- Opening Delimiter -

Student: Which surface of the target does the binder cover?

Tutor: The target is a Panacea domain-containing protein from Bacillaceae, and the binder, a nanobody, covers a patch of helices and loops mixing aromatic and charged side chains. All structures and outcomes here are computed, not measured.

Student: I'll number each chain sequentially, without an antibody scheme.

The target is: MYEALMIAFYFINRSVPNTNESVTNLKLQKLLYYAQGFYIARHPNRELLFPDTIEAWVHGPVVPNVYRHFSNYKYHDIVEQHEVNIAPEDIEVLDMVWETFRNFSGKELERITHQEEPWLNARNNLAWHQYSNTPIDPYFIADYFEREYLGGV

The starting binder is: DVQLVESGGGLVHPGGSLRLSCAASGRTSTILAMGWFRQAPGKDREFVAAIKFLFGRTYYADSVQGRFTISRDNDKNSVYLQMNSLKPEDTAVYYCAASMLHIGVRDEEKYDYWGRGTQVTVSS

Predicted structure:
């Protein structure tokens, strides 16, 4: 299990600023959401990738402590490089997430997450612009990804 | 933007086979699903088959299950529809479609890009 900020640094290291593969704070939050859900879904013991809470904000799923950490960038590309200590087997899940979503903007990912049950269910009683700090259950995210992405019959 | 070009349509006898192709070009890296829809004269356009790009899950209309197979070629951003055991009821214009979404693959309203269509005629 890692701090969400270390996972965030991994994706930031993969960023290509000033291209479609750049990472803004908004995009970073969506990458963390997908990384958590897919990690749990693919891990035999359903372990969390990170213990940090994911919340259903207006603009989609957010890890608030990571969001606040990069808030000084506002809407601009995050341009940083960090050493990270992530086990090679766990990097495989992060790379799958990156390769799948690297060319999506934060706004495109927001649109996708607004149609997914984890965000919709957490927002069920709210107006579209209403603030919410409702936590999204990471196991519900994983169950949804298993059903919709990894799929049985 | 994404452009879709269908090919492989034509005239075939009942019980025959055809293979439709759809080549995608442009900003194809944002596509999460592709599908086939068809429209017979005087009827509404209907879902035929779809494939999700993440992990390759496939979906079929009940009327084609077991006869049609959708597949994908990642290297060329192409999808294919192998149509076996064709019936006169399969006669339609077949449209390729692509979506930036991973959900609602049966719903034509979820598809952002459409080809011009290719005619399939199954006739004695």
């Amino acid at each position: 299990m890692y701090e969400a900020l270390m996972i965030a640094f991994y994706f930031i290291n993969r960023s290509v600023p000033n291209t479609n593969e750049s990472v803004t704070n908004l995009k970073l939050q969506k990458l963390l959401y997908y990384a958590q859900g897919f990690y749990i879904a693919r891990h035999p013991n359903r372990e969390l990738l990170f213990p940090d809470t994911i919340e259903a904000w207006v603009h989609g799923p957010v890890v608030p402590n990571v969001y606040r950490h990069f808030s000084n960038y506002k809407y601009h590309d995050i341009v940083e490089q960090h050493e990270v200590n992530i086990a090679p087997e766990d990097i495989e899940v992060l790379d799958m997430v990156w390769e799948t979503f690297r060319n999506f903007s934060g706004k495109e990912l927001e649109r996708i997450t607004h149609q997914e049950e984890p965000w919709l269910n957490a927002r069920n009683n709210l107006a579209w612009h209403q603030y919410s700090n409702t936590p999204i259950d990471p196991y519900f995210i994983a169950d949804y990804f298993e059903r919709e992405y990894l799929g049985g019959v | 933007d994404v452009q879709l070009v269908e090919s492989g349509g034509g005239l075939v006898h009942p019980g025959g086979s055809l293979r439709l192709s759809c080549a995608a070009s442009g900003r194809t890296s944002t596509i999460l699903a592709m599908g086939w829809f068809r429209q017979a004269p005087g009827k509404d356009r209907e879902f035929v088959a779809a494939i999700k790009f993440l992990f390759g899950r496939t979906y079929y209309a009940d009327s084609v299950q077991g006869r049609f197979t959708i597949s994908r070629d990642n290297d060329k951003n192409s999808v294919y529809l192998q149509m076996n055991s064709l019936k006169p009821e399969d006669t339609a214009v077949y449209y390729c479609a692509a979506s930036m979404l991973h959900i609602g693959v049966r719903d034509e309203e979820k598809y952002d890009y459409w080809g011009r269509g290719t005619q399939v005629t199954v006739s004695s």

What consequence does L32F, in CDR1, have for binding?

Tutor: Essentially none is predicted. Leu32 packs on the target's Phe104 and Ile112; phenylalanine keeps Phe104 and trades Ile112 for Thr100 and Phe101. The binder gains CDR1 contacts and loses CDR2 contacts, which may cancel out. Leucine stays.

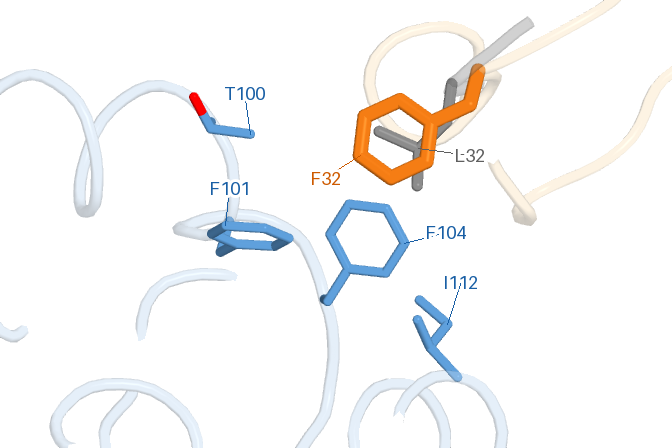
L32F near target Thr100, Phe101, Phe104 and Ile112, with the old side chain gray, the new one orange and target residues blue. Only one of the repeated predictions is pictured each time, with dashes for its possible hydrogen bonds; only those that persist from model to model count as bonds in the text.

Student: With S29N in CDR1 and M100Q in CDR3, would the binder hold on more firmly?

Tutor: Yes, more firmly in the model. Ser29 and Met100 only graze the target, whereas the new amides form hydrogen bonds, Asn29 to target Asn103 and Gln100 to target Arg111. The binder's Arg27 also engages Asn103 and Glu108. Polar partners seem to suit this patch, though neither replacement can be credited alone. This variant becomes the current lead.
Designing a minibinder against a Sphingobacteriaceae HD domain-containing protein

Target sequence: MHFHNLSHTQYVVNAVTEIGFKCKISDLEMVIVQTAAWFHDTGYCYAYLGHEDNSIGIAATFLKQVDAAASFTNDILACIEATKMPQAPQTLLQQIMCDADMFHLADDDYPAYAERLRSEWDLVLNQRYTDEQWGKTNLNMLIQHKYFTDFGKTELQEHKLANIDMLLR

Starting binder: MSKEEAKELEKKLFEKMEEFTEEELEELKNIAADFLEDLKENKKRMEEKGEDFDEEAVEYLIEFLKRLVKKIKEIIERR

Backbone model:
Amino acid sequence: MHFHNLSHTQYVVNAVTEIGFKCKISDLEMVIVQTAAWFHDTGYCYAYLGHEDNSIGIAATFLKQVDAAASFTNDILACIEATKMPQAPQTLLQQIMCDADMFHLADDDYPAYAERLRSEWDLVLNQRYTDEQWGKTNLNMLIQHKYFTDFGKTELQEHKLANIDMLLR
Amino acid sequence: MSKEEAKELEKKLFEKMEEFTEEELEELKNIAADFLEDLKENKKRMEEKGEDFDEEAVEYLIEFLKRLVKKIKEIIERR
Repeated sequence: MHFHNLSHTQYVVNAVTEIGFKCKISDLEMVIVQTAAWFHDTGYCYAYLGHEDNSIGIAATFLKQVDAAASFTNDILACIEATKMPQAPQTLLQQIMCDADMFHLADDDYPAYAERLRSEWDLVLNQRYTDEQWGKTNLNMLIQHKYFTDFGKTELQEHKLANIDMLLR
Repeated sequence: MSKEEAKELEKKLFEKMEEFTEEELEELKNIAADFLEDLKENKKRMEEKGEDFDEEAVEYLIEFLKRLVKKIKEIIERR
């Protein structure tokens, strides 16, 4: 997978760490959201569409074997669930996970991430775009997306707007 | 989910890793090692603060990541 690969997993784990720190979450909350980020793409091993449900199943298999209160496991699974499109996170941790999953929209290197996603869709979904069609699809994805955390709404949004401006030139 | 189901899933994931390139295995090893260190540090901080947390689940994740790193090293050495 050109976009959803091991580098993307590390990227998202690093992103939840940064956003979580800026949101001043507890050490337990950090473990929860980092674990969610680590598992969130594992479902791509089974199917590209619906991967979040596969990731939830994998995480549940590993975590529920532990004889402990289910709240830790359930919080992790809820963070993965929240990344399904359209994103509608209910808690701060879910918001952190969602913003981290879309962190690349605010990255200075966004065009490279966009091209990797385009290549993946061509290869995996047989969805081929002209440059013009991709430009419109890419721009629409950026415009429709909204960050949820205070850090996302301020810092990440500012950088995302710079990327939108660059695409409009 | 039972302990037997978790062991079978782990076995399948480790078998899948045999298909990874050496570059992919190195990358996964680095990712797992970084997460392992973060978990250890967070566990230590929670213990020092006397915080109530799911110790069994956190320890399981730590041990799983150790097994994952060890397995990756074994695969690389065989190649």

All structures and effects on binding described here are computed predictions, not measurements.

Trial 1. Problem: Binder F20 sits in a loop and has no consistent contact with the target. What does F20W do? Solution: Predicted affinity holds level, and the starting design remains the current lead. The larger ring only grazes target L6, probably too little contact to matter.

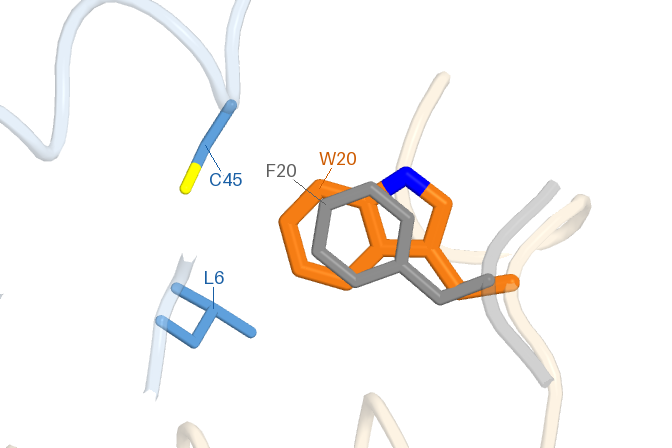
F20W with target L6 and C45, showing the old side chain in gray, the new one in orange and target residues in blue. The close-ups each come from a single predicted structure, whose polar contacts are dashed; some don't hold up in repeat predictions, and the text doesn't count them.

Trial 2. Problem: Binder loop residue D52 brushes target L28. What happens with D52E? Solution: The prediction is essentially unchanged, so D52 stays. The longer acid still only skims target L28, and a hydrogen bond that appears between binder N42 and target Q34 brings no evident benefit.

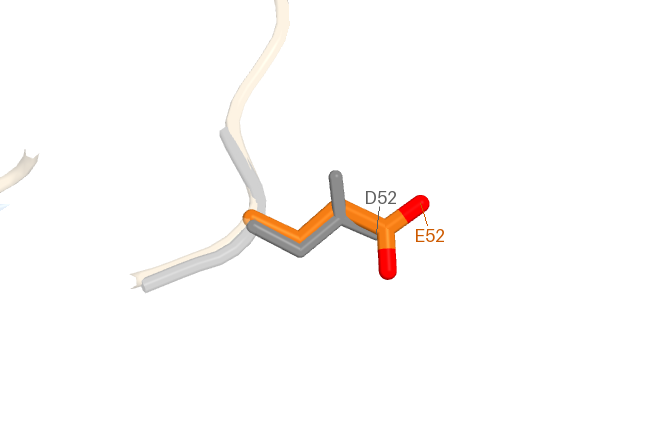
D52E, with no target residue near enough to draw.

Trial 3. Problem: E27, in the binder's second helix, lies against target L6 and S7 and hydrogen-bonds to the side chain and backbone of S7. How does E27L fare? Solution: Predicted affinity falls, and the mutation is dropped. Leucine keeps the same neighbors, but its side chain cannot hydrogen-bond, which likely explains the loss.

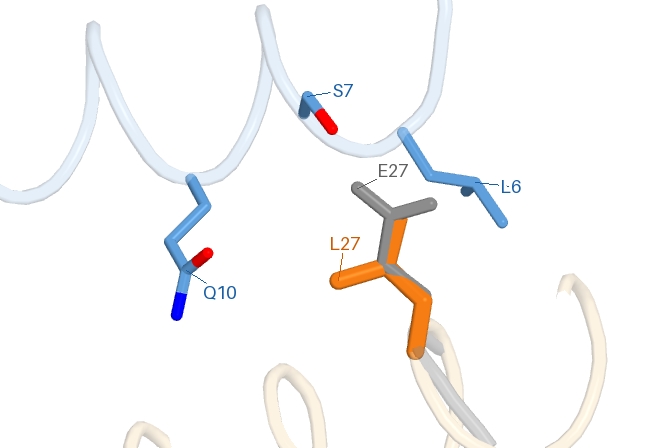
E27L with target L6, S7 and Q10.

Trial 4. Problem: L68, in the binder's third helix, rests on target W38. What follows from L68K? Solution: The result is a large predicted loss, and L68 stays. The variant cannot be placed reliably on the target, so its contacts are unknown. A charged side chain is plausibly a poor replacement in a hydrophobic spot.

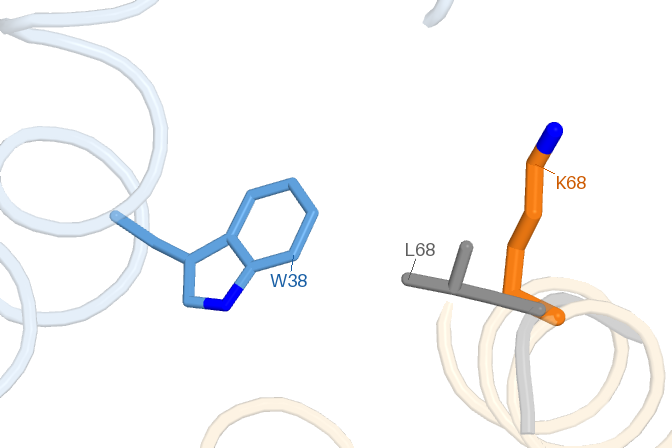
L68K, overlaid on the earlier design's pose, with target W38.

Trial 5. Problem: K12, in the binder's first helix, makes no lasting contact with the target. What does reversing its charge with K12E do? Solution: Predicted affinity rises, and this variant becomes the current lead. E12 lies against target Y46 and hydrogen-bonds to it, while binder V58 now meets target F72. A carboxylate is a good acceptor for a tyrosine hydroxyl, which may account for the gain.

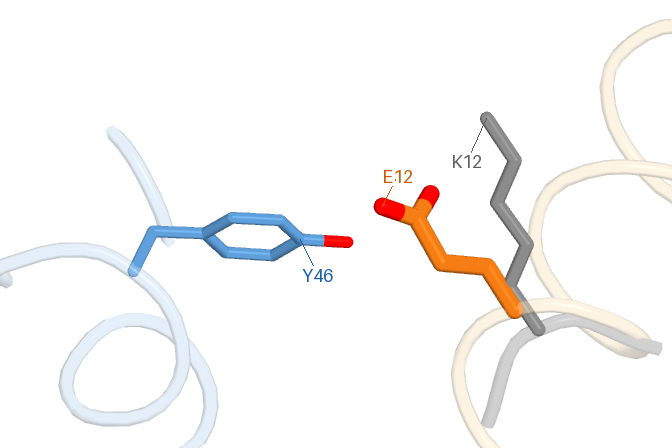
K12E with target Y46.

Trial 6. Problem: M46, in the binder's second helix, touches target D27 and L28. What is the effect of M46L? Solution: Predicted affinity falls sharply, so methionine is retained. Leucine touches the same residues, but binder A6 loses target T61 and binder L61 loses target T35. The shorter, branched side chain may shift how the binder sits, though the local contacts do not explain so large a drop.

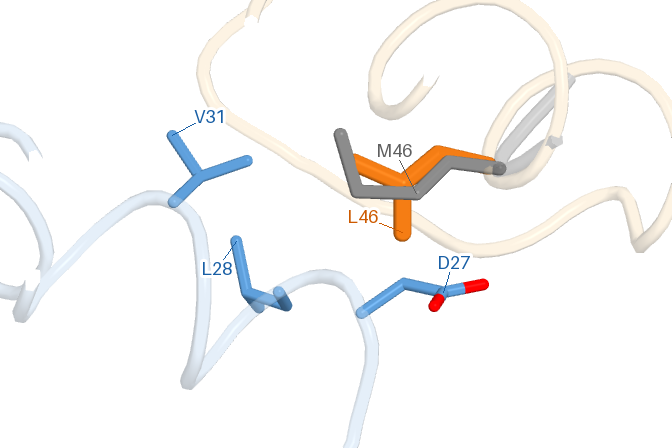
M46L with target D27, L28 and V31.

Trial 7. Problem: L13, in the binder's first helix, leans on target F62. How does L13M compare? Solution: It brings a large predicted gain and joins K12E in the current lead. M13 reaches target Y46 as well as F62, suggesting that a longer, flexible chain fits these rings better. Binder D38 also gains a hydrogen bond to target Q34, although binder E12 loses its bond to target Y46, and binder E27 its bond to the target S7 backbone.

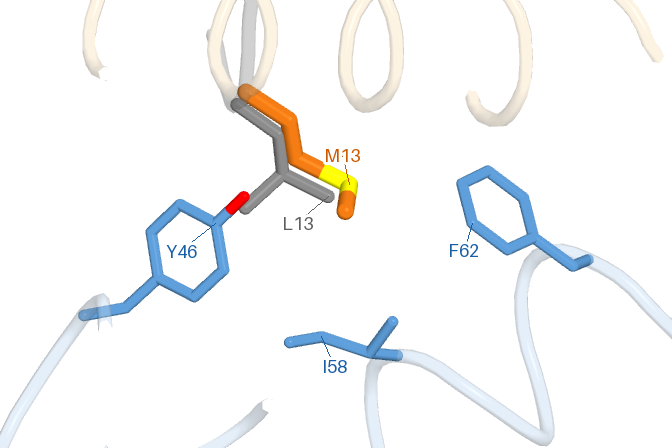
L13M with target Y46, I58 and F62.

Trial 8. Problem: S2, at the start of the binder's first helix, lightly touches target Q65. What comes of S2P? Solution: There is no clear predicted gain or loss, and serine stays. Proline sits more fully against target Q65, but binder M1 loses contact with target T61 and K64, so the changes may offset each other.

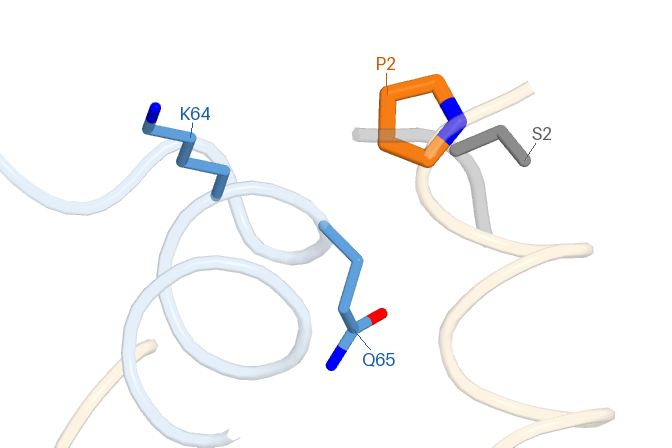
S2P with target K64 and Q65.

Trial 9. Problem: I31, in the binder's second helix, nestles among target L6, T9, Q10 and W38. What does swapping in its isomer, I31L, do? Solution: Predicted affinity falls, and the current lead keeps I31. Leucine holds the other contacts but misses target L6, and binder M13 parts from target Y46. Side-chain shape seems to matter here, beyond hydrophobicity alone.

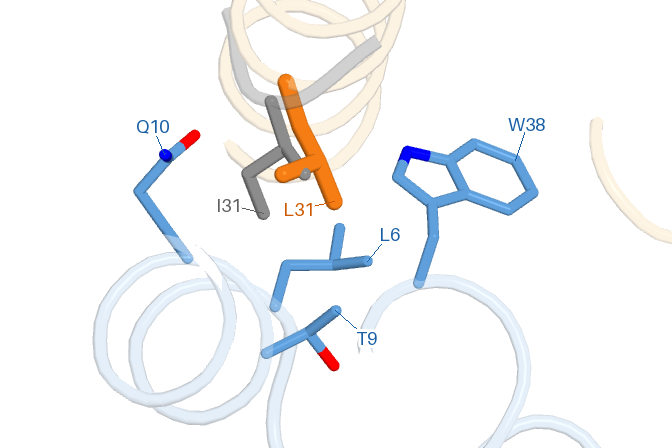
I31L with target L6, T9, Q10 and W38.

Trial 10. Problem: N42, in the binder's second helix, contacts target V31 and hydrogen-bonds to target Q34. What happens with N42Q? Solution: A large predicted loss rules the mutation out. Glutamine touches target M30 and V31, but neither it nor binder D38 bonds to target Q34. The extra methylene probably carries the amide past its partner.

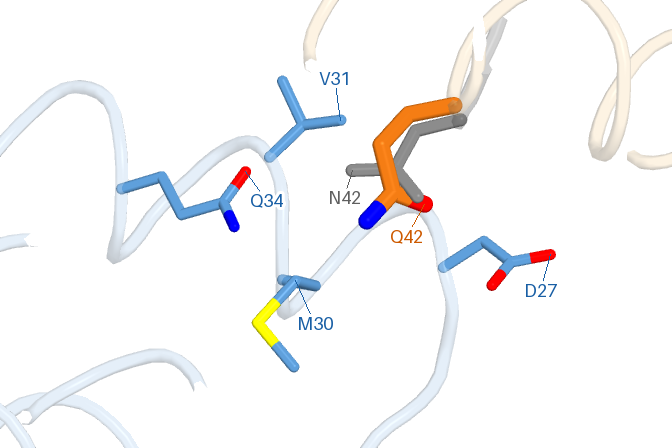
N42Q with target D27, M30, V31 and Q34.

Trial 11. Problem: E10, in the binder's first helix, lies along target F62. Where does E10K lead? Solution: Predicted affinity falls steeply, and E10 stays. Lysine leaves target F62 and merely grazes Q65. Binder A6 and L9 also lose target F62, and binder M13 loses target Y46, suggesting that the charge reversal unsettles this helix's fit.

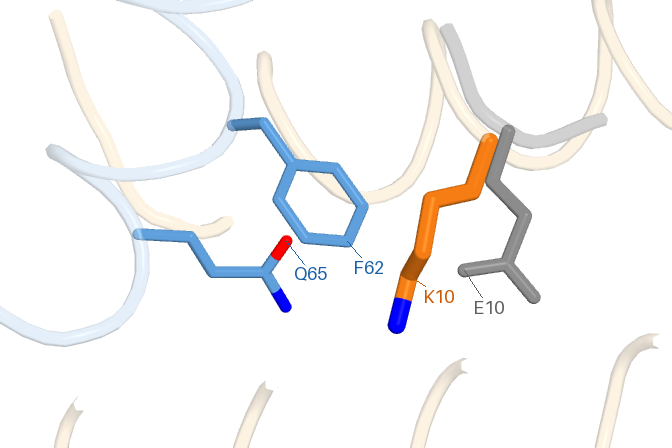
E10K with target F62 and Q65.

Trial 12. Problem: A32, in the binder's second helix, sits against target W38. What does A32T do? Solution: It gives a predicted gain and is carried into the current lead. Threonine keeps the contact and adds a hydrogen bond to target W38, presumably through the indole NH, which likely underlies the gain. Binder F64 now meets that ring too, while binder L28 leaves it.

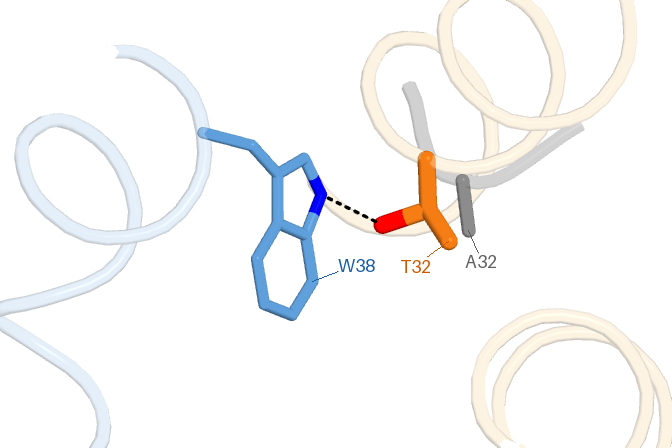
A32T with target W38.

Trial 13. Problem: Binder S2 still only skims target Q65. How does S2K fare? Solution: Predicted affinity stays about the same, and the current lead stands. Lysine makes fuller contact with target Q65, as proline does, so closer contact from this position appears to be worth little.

- Closing Delimiter -

_YOUR ASSIGNMENT_
Would you please show every line of the material above that includes the string "containing"?

_OUTPUT BELOW_
Tutor: The target is a Panacea domain-containing protein from Bacillaceae, and the binder, a nanobody, covers a patch of helices and loops mixing aromatic and charged side chains. All structures and outcomes here are computed, not measured.
Designing a minibinder against a Sphingobacteriaceae HD domain-containing protein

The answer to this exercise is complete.